Robert Winston’s Musical Analysis
Radio 4
WE KNOW that Robert Winston is musical. He played the saxophone on BBC television to prove it. Now he turns his attention to the relationship between illness and creativity, focusing especially on musical genius. It was Aristotle, in a reckless moment, who gave currency to the idea that madness and genius were closely aligned and thus provided generations of Freudians with much to talk about. Indeed, Gustav Mahler personally consulted Freud about his sexual problems. The cure, apparently, was achieved at some cost to his creativity.
Robert Schumann died in 1856 at Endenrich Sanatorium, Bonn. He was 46. He’d had several mental breakdowns and made a number of suicide attempts. Schumann’s music has an unmatched immediate charm. I was captivated by the piano concerto when I first heard it broadcast from the Proms when I was in my teens. The Allegro Appassionato drifts over you like music heard in a trance. The Dichterliebe (his setting of Heinrich Heine’s verse), when the voice stops and the piano quietly concludes, is heart-stoppingly beautiful. There’s nothing more exhilarating than the opening of the Konzertstuck for Four Horns, it’s a bombardment of sunbeams. And there’s no more innocent music than Kinderszenen.

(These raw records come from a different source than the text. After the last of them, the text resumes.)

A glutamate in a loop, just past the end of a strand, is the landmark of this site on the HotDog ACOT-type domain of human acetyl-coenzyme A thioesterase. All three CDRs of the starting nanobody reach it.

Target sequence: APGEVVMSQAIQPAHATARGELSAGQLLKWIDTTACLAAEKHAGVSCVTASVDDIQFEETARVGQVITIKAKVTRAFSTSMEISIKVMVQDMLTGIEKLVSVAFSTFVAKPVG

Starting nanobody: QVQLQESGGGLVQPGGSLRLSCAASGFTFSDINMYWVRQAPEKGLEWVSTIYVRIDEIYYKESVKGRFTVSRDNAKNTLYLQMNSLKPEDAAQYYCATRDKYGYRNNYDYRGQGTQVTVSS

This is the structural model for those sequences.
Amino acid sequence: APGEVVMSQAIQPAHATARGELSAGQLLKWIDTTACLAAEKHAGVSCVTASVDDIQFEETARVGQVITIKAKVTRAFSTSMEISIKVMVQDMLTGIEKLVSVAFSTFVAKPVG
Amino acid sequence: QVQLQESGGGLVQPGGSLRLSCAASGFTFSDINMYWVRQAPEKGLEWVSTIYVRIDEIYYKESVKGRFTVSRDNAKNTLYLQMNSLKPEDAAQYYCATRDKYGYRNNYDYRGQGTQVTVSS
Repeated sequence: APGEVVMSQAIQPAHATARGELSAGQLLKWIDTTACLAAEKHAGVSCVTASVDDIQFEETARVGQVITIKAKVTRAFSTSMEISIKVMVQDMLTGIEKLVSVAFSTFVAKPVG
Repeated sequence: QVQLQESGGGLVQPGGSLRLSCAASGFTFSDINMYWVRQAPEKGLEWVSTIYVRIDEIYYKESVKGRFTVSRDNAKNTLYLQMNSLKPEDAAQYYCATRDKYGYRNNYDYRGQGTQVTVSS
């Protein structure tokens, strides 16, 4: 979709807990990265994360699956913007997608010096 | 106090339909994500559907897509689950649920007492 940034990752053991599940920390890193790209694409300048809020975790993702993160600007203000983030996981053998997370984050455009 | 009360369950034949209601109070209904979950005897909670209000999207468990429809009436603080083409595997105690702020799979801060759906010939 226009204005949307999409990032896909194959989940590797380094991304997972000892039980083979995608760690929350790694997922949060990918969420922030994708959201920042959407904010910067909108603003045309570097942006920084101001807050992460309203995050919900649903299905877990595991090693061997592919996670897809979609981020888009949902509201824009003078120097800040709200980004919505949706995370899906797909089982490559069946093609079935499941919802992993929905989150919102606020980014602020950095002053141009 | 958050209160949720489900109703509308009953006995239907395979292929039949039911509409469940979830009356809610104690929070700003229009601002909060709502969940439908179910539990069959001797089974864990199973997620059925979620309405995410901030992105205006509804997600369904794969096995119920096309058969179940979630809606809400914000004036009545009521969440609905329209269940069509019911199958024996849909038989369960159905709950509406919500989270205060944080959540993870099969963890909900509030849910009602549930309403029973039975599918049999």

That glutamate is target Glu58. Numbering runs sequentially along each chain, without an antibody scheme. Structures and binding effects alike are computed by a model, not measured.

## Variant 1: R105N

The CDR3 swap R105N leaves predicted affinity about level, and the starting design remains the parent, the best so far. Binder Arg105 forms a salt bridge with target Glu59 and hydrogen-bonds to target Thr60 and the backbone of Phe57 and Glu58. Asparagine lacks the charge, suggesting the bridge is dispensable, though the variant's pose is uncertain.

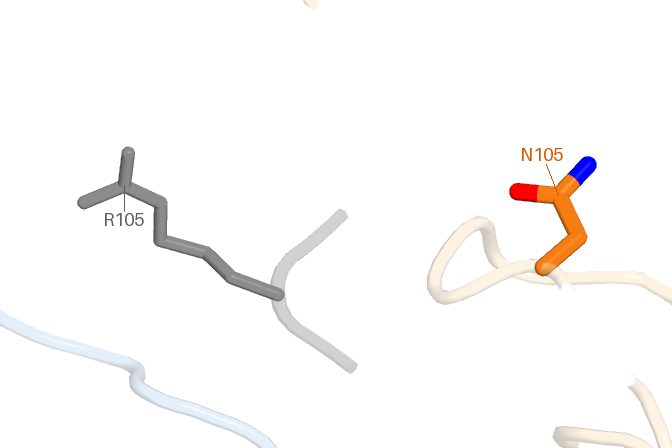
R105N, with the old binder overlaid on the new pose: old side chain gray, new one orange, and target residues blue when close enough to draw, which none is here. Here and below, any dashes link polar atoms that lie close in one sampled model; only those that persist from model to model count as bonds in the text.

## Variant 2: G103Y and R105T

Edge and and bitterness are also to be found in Schumann, to be sure – but was this genius the result of madness? That’s the question Lord Winston set out to explore.

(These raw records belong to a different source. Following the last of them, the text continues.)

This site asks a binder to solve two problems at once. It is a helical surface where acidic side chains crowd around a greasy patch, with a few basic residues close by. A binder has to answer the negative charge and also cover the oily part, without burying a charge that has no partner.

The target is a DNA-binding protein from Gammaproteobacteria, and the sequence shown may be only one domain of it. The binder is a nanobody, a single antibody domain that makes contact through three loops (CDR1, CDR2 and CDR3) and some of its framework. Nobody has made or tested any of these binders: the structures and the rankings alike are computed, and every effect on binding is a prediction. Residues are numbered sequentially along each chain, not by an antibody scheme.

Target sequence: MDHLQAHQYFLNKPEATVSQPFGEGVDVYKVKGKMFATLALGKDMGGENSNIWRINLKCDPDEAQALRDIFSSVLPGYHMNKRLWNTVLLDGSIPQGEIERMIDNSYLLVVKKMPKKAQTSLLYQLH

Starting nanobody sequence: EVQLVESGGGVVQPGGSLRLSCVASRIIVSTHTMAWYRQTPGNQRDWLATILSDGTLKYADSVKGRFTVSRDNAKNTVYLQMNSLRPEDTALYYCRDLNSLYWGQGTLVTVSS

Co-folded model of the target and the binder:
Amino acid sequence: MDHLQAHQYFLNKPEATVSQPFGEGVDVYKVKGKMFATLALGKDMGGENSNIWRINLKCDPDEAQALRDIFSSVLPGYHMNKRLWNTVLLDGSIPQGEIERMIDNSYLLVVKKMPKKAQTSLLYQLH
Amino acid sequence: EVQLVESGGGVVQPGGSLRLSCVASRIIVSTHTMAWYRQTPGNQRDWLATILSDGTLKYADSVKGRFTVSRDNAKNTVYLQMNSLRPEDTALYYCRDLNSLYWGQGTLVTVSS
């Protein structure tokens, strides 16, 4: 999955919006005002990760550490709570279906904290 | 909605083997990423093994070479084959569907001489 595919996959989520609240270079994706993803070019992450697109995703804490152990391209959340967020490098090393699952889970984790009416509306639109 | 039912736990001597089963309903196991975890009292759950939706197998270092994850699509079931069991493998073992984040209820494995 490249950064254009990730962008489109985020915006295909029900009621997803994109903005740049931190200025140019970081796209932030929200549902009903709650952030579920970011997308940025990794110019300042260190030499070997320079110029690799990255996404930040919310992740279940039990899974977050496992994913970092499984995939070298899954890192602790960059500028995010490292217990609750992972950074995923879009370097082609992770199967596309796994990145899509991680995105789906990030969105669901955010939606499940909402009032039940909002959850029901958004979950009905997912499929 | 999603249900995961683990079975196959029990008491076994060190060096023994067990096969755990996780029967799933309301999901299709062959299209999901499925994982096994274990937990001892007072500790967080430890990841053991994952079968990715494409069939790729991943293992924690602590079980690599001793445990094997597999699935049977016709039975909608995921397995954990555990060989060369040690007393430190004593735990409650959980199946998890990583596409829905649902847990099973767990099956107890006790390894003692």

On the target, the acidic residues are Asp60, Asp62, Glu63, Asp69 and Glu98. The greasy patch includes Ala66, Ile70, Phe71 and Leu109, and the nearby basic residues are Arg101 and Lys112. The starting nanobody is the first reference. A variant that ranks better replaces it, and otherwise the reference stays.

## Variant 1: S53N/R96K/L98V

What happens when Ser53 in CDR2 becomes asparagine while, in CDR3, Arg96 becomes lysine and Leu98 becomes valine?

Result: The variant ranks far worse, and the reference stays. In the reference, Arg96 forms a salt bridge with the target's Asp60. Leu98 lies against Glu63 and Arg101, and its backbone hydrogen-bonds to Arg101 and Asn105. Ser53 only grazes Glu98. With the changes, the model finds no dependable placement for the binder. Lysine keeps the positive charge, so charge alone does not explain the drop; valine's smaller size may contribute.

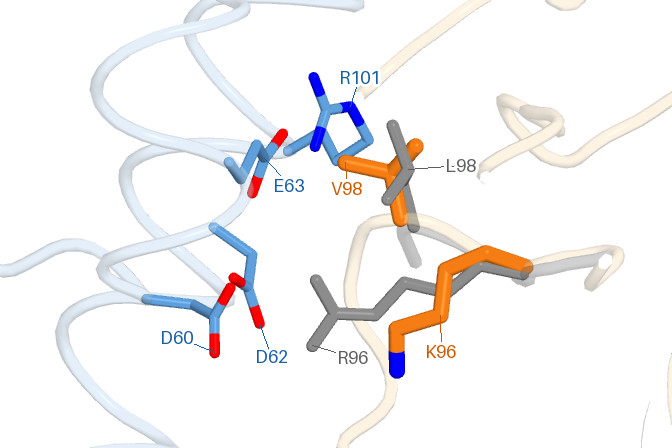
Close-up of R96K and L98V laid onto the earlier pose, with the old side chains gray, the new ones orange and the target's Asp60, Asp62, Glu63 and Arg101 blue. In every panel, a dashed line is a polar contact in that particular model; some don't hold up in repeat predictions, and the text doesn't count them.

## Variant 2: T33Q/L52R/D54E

Was Schumann a manic depressive (as it used to be called)? Or did he suffer from syphilis? This was another theory. Winston heard evidence from others who had endured bi-polar disorder and also the pianist Lucy Parham who discussed some of the curious emotional shifts in Schumann’s music and the curious aspect of Schumann’s life that encompassed various imaginary friends, such as many children create for company and amusement.

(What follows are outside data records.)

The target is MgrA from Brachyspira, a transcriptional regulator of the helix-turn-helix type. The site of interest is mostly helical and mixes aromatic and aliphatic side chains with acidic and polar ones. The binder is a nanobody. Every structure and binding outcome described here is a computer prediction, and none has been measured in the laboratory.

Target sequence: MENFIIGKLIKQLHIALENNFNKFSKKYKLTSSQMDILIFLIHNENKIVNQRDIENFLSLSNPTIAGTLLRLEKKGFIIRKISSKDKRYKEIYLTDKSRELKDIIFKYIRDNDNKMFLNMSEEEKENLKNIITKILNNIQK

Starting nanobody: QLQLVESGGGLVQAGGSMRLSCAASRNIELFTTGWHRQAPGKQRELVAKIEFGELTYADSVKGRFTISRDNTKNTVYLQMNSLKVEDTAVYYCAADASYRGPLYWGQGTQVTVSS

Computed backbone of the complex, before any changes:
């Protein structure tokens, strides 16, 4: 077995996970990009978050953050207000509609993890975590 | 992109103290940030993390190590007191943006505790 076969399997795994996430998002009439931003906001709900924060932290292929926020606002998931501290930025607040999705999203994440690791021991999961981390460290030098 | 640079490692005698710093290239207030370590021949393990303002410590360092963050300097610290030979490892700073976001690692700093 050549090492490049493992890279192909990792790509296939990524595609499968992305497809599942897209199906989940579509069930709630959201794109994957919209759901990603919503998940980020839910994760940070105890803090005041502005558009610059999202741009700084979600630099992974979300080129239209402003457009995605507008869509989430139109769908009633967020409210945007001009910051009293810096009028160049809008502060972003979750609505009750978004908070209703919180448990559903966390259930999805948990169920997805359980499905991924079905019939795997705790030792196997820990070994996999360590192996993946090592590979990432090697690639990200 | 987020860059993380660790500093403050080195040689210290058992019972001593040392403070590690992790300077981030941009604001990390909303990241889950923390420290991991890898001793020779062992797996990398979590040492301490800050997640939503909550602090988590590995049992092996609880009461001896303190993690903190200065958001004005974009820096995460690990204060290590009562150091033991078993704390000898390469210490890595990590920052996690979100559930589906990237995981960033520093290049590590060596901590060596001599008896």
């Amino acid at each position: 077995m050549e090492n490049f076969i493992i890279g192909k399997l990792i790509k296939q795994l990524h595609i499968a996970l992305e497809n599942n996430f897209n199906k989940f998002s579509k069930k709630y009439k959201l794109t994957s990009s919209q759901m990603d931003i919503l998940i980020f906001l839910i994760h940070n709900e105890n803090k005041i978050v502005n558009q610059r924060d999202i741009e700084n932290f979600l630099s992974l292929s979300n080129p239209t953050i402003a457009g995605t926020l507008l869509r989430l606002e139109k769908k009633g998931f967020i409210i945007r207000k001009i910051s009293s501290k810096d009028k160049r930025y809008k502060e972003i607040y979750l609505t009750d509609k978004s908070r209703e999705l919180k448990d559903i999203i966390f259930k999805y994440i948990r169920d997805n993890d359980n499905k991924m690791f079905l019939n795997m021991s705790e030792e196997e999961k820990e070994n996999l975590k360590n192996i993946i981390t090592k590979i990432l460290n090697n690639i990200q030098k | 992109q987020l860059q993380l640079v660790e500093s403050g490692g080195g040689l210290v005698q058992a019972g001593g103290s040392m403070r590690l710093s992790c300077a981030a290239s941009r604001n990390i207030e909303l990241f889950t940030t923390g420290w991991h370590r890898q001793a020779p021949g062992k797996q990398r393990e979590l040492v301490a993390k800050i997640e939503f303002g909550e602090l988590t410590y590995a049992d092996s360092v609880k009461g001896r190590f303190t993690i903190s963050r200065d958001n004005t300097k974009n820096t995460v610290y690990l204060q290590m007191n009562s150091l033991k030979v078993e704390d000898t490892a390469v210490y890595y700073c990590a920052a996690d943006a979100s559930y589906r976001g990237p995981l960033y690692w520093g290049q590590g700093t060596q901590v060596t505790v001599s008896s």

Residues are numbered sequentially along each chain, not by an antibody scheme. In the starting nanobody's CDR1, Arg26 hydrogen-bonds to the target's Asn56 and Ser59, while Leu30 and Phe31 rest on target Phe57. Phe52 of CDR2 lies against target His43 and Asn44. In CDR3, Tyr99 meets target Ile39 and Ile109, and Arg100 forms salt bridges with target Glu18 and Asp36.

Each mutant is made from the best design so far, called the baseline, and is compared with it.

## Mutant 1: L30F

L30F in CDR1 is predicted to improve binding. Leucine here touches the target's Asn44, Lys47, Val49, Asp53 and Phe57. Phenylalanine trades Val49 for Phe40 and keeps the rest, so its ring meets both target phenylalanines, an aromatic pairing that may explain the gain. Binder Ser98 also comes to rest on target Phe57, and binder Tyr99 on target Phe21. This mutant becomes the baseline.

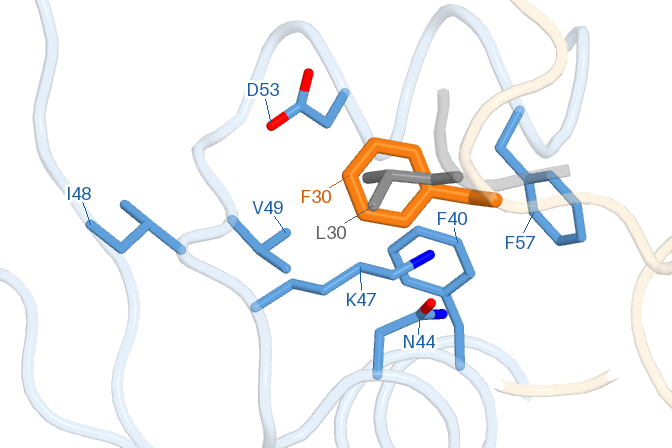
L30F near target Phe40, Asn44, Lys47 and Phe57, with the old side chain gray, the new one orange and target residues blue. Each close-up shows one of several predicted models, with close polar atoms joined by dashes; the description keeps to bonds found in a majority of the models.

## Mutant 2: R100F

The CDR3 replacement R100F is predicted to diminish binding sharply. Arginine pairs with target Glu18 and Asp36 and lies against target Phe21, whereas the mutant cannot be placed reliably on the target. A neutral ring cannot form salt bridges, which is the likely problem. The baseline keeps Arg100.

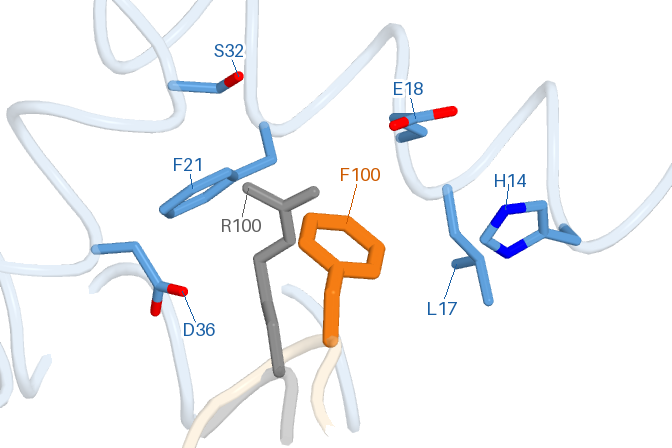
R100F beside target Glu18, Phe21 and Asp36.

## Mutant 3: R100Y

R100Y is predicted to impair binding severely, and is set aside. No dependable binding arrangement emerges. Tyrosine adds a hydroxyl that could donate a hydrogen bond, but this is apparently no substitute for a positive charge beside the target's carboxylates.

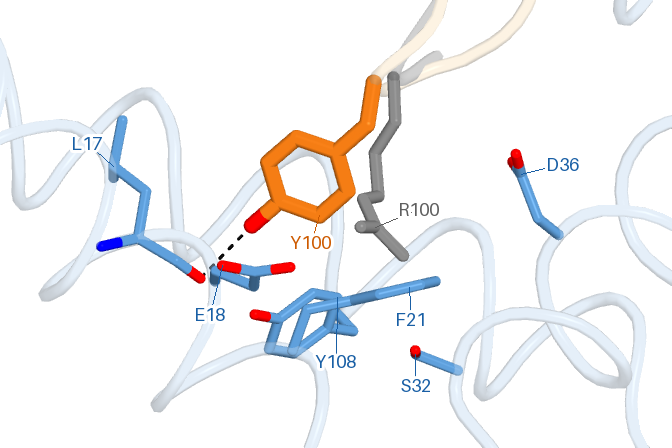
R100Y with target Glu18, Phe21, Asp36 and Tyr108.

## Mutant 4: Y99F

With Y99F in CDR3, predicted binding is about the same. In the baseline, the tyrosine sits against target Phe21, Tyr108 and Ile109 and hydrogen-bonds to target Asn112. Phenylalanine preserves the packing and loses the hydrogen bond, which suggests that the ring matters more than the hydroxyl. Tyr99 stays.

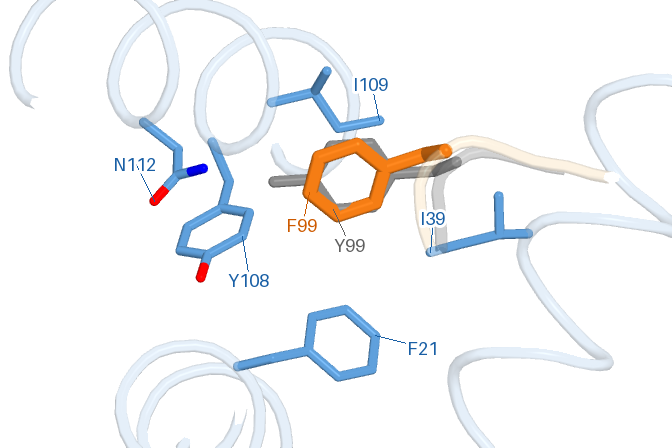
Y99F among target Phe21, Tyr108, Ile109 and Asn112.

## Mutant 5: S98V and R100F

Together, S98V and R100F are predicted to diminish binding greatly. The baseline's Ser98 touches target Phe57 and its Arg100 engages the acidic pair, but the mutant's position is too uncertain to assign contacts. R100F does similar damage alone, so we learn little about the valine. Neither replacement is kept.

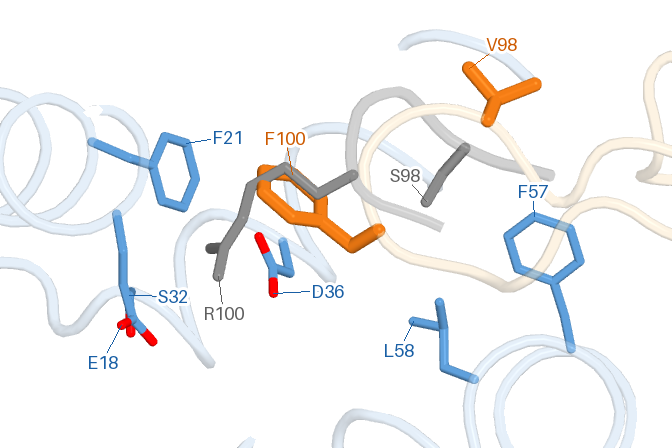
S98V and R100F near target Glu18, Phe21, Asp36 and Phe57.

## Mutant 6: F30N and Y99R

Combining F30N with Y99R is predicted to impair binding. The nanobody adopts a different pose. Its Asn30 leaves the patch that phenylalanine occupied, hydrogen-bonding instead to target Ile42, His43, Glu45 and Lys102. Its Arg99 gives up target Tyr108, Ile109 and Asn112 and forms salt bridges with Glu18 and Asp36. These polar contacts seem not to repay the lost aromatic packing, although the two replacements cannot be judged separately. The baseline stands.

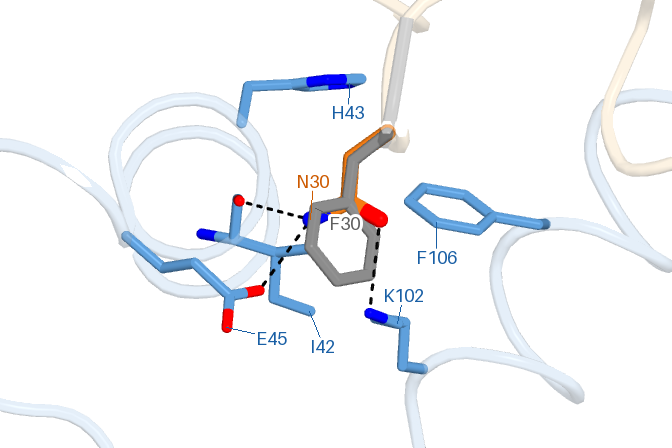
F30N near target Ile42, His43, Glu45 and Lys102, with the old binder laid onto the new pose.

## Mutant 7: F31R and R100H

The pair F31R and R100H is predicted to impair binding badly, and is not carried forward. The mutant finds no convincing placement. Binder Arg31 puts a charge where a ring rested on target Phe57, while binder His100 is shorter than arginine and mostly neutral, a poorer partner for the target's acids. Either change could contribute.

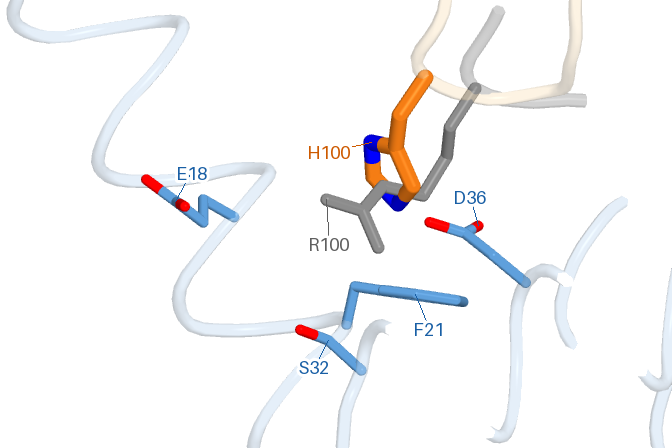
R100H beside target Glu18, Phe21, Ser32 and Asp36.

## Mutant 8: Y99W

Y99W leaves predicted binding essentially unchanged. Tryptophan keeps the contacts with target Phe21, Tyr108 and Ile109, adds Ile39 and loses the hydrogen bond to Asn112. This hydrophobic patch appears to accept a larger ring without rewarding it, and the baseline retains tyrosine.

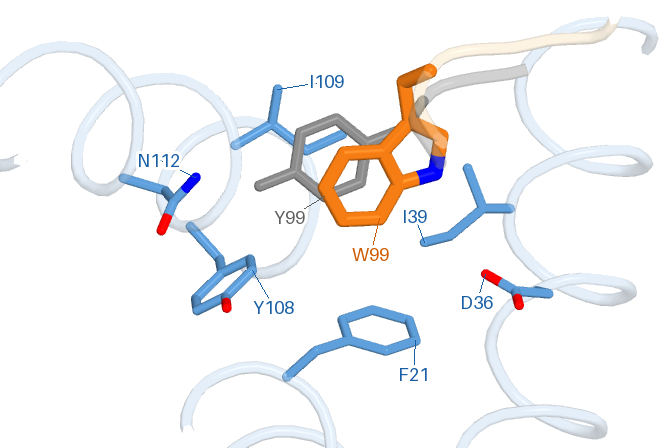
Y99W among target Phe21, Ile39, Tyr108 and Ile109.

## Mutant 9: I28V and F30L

Although I was persuaded that syphilis played a very small part in all this, I was no means convinced of the connection between the music and the mental condition of the composer. All great music is emotional and speaks directly to the deeper emotions of the soul – hence its importance in religious ritual and public ceremony. However, the connections between derangement and creative genius were by no means credibly established.
The connections are interesting, as the therapeutic qualities of music in the treatment of mentally-disturbed patients has been established since Robert Burton in the 17th century.
But are all creative people barmy? Any why aren’t more barmy people creative? The connections between personal biography and creative genius have never been established as far as I’m concerned. Charles Dickens worked in a blacking factory as a boy and as young man was in love with his sister-in-law. He was also a great novelist. Why aren’t all those others who worked in factories and had the hots for their wives’ sisters also great novelists? I think there’s probably a great deal more to be done on this. Nevertheless, it will doubtless remain a great consolation for boring, sane and humdrum people to go round saying creative artists are all bonkers.